In your SNSI Open Water Diver course, you were introduced to the concept of breathing gases under pressure. This section of the SNSI Advanced Open Water Diver program will review those concepts, and take a deeper look into what they mean for divers.
William Henry (1775-1836), an English chemist, who studied, among other things, gas solubility, found that, at a constant temperature, the amount of gas that dissolves into a fluid is directly proportional to the partial pressure of the gas. This is called Henry’s Law.
As previously discussed, gases transfer into the blood due to the pressure gradient between the alveolar wall and the pulmonary capillaries that surround the alveoli. When a diver is submerged under water, the regulator supplies gas at ambient pressure. As such, the pressure inside of the diver’s alveoli is approximately the same as the surrounding pressure.

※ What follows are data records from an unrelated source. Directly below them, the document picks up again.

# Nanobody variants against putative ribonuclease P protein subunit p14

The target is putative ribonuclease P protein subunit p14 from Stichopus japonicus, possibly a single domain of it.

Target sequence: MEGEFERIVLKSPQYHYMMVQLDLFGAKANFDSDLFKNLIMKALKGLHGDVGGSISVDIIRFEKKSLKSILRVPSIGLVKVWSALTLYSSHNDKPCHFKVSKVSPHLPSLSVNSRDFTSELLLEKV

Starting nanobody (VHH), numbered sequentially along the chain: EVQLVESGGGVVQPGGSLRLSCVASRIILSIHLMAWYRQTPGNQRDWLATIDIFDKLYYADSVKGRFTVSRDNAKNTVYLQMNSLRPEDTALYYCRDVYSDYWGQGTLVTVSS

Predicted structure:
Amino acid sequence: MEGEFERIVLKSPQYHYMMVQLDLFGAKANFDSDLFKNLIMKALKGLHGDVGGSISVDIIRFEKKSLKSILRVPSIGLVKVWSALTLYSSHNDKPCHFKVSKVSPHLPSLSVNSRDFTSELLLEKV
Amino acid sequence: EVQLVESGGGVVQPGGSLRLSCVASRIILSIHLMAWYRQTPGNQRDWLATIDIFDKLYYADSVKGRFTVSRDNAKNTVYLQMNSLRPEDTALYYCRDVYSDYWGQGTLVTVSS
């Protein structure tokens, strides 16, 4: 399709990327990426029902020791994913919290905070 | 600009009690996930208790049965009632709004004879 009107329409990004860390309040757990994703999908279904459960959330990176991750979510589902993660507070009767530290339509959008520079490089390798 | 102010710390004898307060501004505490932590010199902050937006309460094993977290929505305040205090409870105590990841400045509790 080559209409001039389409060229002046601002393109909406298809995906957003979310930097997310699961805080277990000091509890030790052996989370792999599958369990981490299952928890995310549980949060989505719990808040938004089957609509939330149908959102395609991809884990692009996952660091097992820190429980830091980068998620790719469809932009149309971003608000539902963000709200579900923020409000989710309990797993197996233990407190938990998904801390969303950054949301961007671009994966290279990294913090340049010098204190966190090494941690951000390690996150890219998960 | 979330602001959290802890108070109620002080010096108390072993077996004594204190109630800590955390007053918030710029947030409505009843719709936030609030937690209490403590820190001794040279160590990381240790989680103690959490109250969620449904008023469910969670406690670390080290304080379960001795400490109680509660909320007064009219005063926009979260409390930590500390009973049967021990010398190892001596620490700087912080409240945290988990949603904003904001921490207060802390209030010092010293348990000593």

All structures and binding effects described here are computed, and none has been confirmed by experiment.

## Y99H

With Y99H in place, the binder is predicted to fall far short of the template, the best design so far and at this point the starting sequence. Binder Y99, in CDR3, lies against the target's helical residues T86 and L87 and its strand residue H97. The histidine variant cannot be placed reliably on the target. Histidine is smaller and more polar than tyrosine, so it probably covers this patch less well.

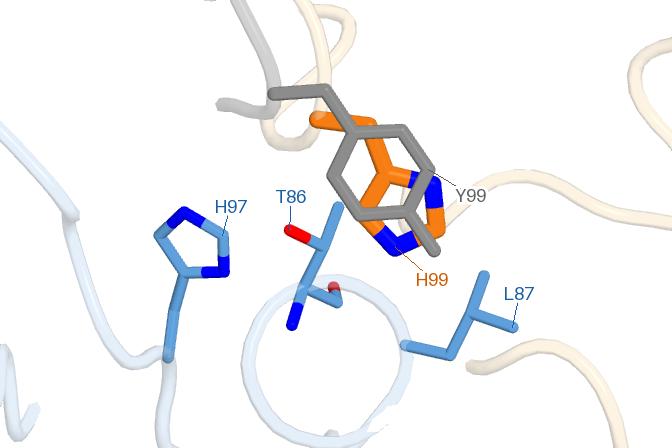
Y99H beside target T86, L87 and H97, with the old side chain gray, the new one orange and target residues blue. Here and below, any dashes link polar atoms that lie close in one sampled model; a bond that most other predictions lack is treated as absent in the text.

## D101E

This means that the gas pressure inside of the lungs will increase in proportion to the depth of the diver. Consequently, the pressure gradient between the gas in the alveoli and the gas in the pulmonary capillaries is higher, which means that more gas will enter solution in the bloodstream, and more gas will be transferred to the tissues.
Henry’s Law goes on to state that the speed at which the gas dissolves into a liquid depends on the affinity between the gas and liquid. This is a vital factor for divers because the human body is composed of many different tissues and mediums. Each of these manages oxygen and nitrogen loading and unloading differently in response to ambient pressure changes. Henry’s Law affects all of the gases contained in the breathing gas; however, the management of nitrogen is the most important factor for the recreational diver. For this reason, most of the focus will be about nitrogen and how it behaves in a divers body.
A gas will diffuse into a fluid or tissue until it has reached a state of equilibrium. When this state is reached, the tissue has become saturated. The speed at which a tissue will become saturated by a specific gas, in this case nitrogen, is referred to as the saturation half time. Nitrogen’s saturation half time is the time it takes for a specific tissue to become half saturated with nitrogen. The value of the tissue’s nitrogen half time is determined by the affinity that each specific tissue has for nitrogen, and is independent of the pressure.
For example, a hypothetical tissue, called tissue x, has a nitrogen half time of 20 minutes. In this example, it will take 20 minutes for tissue x to become half saturated at 10 meters / 33 feet. At 20 meters / 66 feet, it will take the same amount of time, 20 minutes for tissue x to become half saturated. This is because half time is in reference to volume, not the amount of gas contained within the tissues due to pressure. Using the above example, at 10 meters / 33 feet, after the first half time has passed, the tissue will be half saturated with exactly double the amount nitrogen molecules than there would be on the surface. At 20 meters / 66 feet following the first half time, the tissue would be half saturated with triple the amount of molecules than on the surface, etc. Complete tissue saturation occurs over an exponential growth curve. In practice, tissues become half saturated in the first half time, and by half of a half in the second half time, and so on. It takes approximately seven complete half times for a tissue to become completely saturated.
Remember that each type of tissue has its own half time for nitrogen. The time it takes for muscle tissue to on board nitrogen is not the same amount of time it takes adipose (fat) tissue, they each have a specific half time.